• Extracted records:
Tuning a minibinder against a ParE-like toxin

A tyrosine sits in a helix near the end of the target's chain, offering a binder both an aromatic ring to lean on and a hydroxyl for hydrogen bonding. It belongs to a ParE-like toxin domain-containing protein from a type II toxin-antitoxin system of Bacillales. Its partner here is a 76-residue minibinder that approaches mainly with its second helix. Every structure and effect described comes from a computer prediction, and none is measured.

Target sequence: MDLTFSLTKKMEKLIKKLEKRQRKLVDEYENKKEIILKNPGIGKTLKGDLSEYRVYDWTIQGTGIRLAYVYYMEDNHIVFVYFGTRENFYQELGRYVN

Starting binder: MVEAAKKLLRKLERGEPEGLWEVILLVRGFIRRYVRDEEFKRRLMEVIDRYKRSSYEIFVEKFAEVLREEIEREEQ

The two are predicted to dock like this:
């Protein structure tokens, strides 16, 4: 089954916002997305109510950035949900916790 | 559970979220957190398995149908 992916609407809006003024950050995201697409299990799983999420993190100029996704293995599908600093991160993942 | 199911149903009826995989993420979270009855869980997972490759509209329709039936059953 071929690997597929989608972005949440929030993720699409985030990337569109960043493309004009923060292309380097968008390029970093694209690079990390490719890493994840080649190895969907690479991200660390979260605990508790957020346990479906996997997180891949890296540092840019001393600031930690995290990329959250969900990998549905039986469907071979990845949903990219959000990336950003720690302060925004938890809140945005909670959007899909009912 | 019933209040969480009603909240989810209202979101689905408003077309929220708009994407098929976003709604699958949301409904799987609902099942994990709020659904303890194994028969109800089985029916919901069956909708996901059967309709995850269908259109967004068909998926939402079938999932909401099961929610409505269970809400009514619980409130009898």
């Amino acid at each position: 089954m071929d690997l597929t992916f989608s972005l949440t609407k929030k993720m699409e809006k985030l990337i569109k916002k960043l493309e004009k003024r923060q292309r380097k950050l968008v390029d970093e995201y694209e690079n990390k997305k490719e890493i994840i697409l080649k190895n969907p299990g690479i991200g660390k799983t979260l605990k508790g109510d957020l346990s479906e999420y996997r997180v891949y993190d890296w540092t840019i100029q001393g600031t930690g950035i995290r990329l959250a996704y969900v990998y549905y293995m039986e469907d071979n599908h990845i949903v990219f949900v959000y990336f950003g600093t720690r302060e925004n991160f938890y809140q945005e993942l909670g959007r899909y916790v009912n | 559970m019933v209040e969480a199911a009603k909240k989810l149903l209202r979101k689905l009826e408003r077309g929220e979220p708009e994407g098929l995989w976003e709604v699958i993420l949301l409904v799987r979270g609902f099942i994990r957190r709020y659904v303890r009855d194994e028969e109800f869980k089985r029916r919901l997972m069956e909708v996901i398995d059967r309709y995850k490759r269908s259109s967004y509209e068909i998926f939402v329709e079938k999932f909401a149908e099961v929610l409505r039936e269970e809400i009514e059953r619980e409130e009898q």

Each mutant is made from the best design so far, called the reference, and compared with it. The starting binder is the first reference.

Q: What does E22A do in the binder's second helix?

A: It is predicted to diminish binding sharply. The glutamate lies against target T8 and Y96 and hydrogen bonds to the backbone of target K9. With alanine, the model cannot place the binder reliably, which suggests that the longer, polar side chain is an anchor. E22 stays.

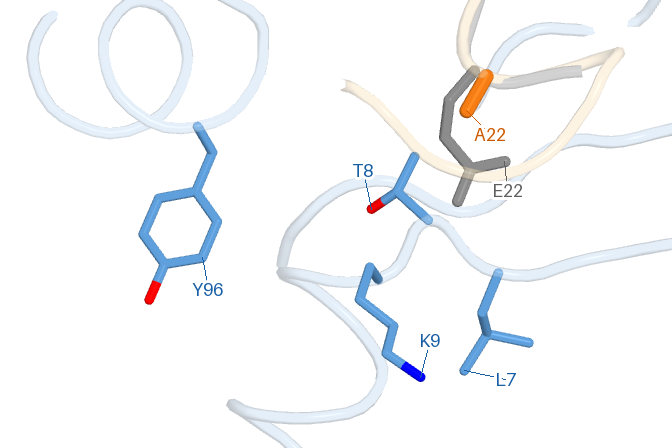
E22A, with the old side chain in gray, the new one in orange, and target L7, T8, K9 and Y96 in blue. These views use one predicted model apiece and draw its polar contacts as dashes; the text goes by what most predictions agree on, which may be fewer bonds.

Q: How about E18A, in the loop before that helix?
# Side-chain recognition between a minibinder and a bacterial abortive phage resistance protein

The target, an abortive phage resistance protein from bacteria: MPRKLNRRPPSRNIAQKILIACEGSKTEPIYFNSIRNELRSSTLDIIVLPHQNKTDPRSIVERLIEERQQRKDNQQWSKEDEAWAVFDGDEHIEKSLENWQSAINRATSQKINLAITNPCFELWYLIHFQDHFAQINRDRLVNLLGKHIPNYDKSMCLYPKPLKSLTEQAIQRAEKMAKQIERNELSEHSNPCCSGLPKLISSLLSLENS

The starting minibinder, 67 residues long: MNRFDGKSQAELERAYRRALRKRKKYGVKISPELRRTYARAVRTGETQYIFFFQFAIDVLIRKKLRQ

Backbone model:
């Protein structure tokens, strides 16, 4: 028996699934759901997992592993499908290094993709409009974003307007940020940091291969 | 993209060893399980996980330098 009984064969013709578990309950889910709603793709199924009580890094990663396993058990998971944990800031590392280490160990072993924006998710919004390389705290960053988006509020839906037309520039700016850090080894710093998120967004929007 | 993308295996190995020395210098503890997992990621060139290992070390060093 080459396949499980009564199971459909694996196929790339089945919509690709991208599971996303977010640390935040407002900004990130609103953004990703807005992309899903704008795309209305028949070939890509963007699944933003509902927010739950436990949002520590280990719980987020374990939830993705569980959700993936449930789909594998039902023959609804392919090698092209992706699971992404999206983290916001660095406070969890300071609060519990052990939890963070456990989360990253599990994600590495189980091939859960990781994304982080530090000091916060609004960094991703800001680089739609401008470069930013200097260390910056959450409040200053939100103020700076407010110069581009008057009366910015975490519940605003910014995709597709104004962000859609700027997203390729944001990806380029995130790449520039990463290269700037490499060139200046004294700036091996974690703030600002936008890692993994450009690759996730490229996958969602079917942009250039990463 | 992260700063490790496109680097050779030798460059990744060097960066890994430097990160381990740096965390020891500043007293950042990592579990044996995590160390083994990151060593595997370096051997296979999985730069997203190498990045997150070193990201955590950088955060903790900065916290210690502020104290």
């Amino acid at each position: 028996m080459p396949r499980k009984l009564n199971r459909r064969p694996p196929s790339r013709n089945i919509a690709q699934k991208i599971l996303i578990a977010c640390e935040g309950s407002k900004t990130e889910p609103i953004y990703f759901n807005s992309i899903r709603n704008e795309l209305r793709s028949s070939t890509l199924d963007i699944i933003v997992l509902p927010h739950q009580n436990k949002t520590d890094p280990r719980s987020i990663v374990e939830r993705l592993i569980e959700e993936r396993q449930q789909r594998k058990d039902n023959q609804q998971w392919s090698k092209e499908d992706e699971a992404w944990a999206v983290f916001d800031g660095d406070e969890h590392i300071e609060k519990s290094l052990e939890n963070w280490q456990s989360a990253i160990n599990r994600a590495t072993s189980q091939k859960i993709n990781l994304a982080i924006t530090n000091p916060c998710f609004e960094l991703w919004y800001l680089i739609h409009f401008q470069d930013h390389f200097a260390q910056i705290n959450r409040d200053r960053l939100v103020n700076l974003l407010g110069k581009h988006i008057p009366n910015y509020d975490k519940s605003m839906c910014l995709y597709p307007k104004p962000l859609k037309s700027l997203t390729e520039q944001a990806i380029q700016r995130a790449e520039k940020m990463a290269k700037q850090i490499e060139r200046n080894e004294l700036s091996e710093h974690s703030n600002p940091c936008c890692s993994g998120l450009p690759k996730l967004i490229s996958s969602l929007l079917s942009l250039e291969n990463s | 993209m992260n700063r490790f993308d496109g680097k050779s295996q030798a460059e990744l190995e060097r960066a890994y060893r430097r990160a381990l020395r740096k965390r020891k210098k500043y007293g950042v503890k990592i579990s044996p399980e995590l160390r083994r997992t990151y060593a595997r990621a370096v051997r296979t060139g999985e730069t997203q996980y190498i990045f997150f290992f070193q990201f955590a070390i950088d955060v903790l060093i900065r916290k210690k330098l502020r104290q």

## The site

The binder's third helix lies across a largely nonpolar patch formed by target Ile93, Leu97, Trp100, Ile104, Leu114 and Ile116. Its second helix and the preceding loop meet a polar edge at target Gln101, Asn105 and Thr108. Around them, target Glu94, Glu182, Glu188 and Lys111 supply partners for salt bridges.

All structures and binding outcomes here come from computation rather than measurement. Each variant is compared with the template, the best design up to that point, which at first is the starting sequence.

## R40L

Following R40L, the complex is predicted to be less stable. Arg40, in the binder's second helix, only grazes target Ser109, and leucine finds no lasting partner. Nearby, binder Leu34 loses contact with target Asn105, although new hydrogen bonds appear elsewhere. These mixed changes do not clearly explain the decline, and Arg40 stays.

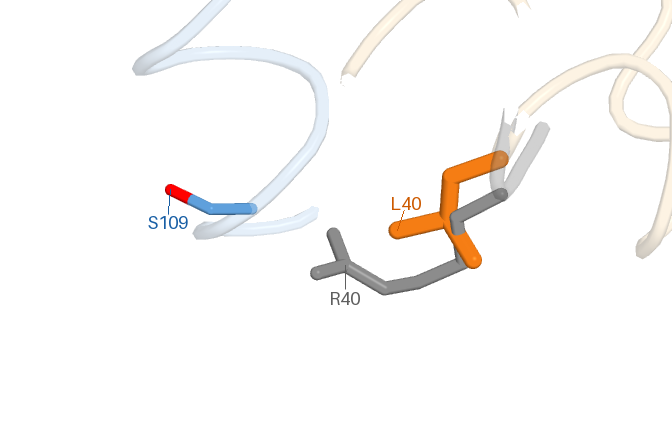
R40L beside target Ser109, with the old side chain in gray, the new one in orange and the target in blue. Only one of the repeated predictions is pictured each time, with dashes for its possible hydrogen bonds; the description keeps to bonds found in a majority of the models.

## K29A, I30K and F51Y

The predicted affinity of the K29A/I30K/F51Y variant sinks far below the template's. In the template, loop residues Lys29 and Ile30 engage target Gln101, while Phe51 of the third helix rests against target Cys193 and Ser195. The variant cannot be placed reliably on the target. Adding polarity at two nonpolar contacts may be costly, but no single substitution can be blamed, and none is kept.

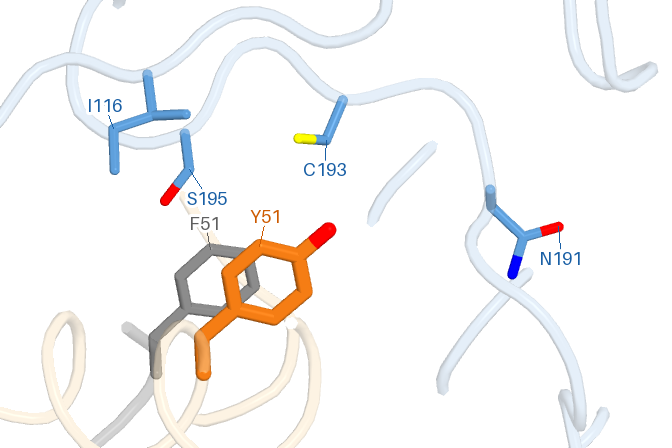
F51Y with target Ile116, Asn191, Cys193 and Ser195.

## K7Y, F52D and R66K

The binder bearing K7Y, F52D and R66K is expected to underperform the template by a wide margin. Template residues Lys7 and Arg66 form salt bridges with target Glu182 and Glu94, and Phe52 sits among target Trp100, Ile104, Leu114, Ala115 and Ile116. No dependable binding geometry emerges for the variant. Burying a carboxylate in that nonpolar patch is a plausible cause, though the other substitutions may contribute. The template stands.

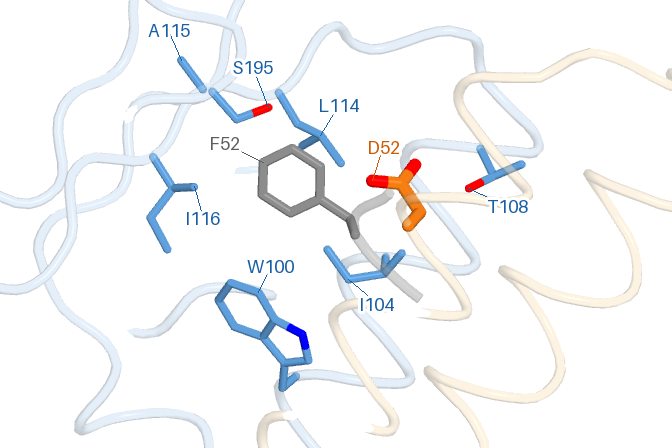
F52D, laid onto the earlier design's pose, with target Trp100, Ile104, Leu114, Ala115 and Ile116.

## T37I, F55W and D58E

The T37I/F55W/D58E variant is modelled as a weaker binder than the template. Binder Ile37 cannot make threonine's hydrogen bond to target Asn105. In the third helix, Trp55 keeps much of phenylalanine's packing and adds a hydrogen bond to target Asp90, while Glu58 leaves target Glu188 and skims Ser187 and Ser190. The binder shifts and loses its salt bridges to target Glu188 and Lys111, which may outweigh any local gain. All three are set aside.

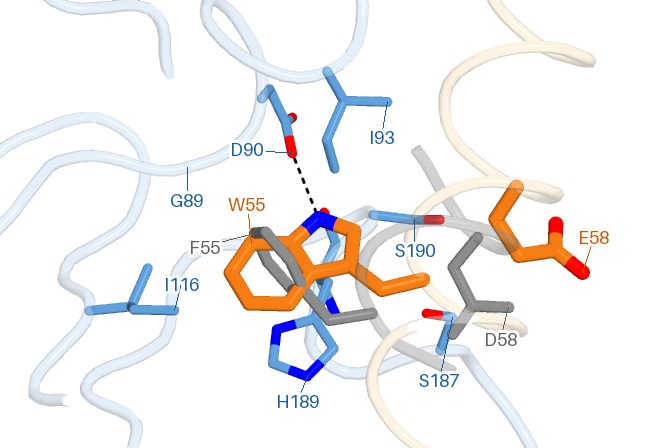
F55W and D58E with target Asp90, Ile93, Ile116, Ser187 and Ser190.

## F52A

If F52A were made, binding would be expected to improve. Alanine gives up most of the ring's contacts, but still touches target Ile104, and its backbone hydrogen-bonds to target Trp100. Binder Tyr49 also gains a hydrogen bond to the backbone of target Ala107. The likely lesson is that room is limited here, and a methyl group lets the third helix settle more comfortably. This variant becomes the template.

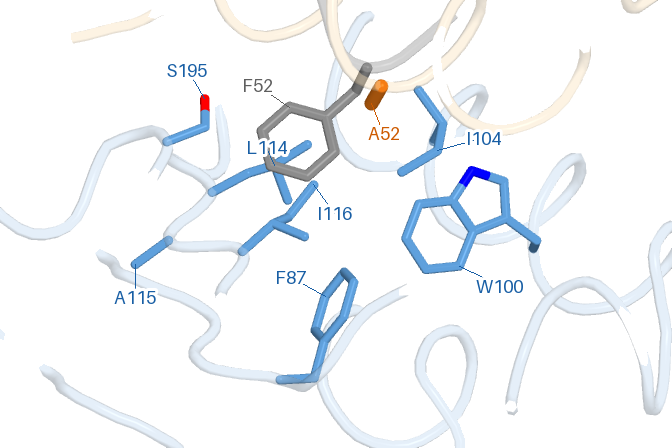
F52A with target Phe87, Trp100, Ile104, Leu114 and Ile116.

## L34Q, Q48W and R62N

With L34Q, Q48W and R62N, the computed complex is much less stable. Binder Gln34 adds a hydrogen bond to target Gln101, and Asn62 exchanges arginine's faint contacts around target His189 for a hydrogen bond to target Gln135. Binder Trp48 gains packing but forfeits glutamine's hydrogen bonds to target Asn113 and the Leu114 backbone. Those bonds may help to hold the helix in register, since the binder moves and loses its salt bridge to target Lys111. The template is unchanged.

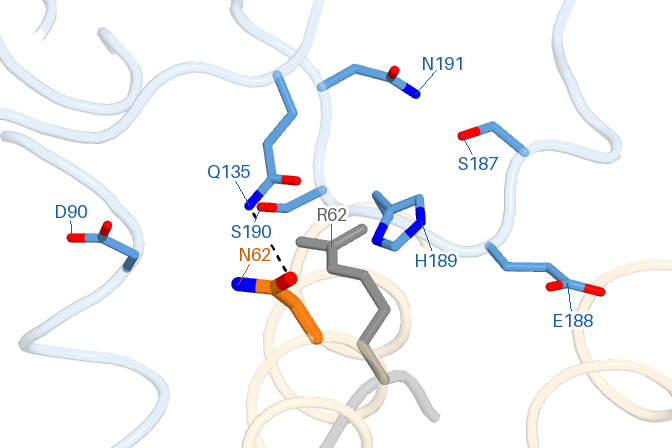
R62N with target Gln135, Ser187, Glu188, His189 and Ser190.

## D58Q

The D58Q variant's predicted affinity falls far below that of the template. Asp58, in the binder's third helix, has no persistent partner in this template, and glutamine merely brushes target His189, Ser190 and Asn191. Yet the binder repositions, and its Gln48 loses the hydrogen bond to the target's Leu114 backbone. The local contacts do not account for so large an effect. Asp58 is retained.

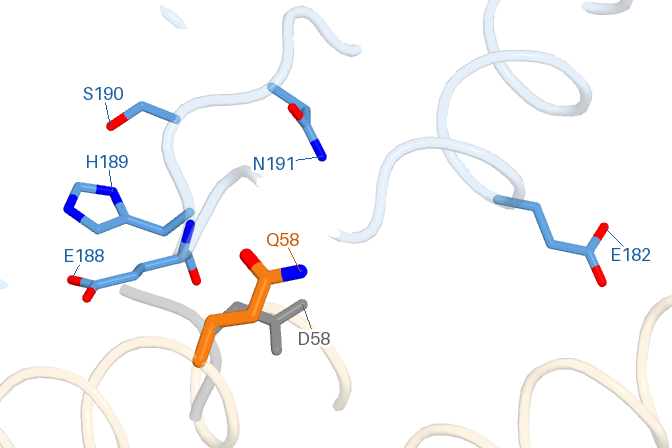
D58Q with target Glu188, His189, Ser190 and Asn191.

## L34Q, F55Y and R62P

• EXERCISE AIM: Between the first line of the entries above and the line with "A tyrosine sits", both included, copy every line exactly and nothing outside that range.

• TASK RESULT:
Tuning a minibinder against a ParE-like toxin

A tyrosine sits in a helix near the end of the target's chain, offering a binder both an aromatic ring to lean on and a hydroxyl for hydrogen bonding. It belongs to a ParE-like toxin domain-containing protein from a type II toxin-antitoxin system of Bacillales. Its partner here is a 76-residue minibinder that approaches mainly with its second helix. Every structure and effect described comes from a computer prediction, and none is measured.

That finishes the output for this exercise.